Le 9 août, le duc d’Orléans prête serment sur la Charte et devient Louis-Philippe Ier, roi des Français (et non plus roi de France). Thiers va cautionner cette monarchie constitutionnelle, tout comme le très républicain La Fayette qui s’y est rallié. Ministre de Louis-Philippe à plusieurs reprises, Thiers tentera de sauver le régime en 1848.
« La République est le gouvernement qui nous divise le moins. »2201
Adolphe THIERS (1797-1877), Assemblée législative, 13 février 1850. Le parti de l’Ordre est au pouvoir et cette majorité satisfait ou rassure, sous cette Deuxième République qui a vécu des émeutes sanglantes, en 1848.
« Des amis de la vraie liberté, je dirai les vrais républicains, redoutent la multitude, la vile multitude qui a perdu toutes les républiques. »2205
Adolphe THIERS (1797-1877), Assemblée législative, 24 mai 1850. Il s’oppose ici à Hugo qui défend le suffrage universel (masculin).
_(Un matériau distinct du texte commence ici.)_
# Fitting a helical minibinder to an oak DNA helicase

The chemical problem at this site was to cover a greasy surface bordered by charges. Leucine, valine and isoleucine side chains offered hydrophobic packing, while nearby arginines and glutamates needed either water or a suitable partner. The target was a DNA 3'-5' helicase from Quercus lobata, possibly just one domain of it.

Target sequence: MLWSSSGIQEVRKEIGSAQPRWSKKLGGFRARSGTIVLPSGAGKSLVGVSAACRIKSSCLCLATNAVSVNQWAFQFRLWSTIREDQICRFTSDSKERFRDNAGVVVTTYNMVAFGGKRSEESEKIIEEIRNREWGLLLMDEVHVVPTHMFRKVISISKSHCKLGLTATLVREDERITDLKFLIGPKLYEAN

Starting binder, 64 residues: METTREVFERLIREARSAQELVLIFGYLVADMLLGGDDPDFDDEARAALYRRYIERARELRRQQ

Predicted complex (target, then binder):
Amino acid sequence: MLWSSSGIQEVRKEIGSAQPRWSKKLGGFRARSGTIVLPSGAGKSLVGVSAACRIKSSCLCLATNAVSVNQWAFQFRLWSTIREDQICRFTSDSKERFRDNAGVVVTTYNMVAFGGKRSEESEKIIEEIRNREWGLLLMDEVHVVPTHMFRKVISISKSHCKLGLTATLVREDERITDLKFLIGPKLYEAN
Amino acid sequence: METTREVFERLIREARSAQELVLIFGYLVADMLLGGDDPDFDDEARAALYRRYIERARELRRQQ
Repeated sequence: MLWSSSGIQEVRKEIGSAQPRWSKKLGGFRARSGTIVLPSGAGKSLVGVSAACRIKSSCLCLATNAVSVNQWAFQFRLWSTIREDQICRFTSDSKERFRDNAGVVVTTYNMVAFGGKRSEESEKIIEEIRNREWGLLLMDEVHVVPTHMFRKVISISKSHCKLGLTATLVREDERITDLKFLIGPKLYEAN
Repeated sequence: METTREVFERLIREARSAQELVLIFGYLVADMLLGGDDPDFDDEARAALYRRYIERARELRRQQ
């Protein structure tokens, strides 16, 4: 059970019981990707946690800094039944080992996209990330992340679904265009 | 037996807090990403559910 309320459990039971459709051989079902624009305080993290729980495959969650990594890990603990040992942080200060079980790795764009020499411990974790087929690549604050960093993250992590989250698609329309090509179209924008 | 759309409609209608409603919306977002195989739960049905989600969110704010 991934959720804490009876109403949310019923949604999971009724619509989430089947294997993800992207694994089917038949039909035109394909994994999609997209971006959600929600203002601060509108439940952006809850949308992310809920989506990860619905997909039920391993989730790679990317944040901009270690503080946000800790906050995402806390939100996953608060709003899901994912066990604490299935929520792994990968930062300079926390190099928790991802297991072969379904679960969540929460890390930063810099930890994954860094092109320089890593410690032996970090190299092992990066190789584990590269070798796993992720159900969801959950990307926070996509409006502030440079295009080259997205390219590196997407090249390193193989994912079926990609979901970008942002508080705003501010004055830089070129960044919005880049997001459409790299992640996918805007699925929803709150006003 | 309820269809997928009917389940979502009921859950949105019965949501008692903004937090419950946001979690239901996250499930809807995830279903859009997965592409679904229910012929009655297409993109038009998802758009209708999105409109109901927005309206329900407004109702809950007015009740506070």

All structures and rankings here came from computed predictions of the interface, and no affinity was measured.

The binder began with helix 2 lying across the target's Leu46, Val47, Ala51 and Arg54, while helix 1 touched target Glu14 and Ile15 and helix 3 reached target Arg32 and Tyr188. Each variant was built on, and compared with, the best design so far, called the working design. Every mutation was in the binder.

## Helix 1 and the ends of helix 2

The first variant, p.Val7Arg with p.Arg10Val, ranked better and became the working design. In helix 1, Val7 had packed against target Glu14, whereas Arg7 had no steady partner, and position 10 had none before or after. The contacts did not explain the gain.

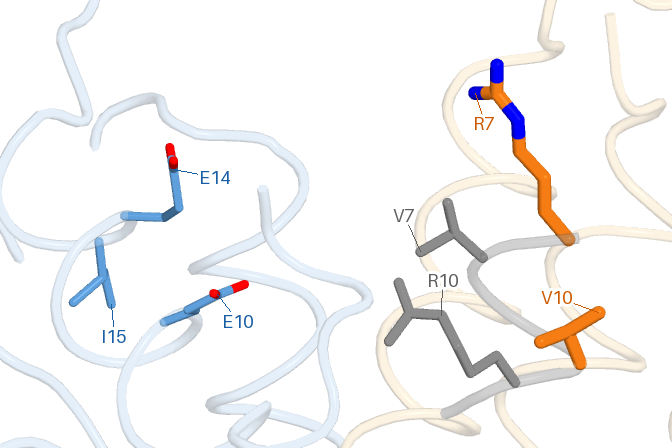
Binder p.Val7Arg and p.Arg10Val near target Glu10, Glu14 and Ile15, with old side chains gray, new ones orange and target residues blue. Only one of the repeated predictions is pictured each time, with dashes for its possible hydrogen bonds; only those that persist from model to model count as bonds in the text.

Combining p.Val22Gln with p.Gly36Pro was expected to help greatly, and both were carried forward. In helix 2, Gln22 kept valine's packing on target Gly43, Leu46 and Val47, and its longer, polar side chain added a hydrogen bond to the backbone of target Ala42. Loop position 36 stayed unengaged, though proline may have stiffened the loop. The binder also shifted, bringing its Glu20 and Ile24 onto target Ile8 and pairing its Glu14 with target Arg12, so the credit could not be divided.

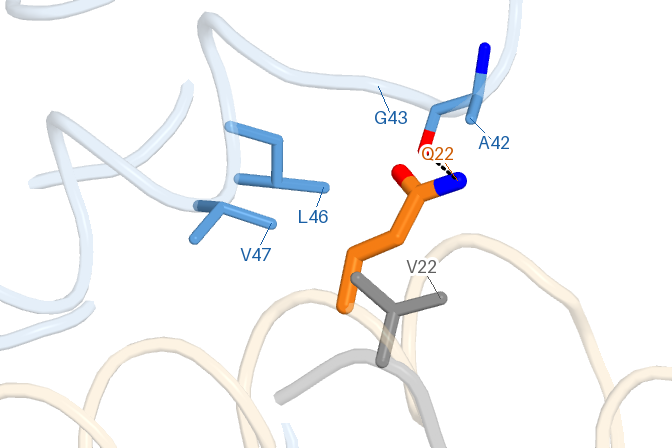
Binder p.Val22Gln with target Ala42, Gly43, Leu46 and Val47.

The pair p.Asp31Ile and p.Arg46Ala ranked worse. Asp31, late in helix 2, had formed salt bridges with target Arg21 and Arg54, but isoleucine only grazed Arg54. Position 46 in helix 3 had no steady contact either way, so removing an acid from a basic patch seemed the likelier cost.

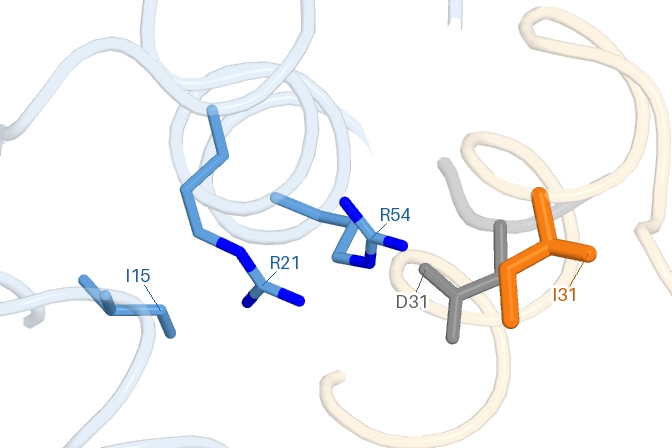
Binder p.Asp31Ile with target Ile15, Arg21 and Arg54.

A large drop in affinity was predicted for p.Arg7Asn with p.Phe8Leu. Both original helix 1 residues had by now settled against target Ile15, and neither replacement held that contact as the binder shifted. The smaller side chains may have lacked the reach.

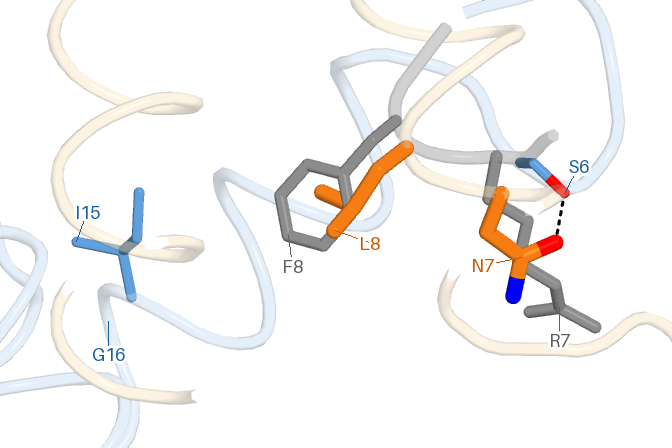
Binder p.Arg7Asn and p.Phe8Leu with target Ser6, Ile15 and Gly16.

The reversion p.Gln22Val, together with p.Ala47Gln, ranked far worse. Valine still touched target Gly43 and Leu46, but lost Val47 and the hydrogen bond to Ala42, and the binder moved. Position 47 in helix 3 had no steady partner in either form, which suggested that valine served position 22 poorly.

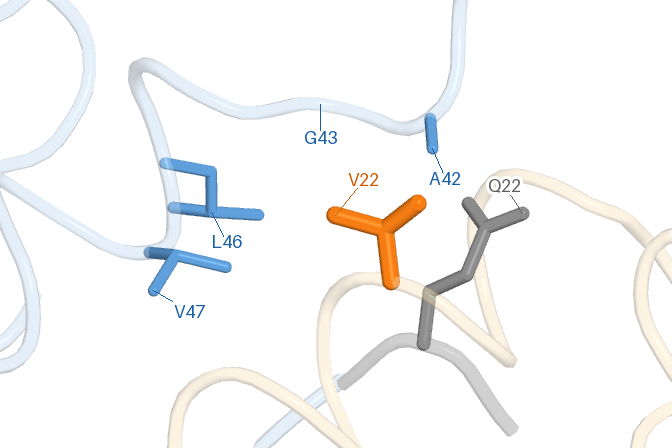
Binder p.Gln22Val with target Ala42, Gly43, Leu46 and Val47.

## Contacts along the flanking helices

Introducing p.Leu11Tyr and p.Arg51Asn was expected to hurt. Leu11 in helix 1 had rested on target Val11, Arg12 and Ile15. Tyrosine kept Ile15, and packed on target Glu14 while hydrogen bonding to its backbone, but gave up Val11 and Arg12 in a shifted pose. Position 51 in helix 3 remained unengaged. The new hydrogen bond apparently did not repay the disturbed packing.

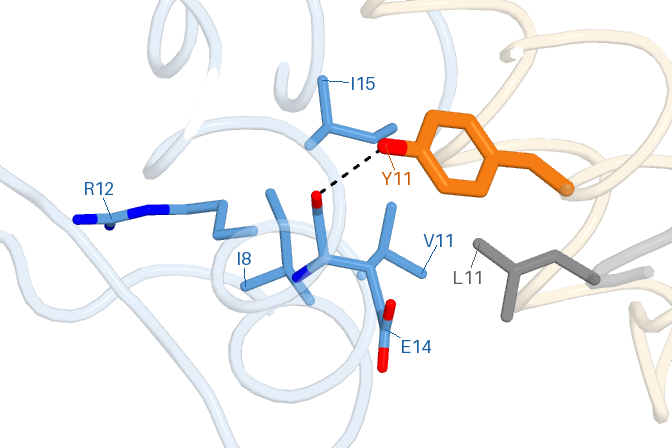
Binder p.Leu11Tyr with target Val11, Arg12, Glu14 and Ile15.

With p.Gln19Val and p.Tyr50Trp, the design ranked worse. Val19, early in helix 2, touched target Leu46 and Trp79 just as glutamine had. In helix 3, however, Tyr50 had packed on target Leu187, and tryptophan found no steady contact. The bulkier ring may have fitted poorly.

Lequel fait peur aux bourgeois et ne séduit guère les « intellectuels » - le peuple n‘est pas suffisamment éduqué pour donner des citoyens éclairés. Le suffrage universel et la manipulation de l’opinion vont d’ailleurs donner le pouvoir au futur Napoléon III.
« La République existe, elle est le gouvernement légal du pays, vouloir autre chose serait une nouvelle révolution et la plus redoutable de toutes. »2422
Adolphe THIERS (1797-1877), Discours de rentrée parlementaire, 13 novembre 1872. Vingt ans après, la France est (presque) prête à devenir républicaine. Le Président veut défendre « sa » République qui n’est toujours qu’un régime provisoire. Il assure que c’est « le régime qui nous divise le moins » (autre idée « opportuniste ») et met en garde les monarchistes, majoritaires de l’Assemblée.
« La République sera conservatrice ou elle ne sera pas. »2423
Adolphe THIERS (1797-1877), Discours de rentrée parlementaire, 13 novembre 1872. Fort de son autorité, Thiers veut rassurer le pays et pour faire la République, jouer l’alliance des républicains modérés et des orléanistes, contre les extrêmes : légitimistes ultras inconditionnels du drapeau blanc et nostalgiques de la Commune révolutionnaire. Le conflit va éclater quelques mois plus tard et il perdra la présidence au profit de Mac-Mahon, monarchiste et beaucoup plus conservateur.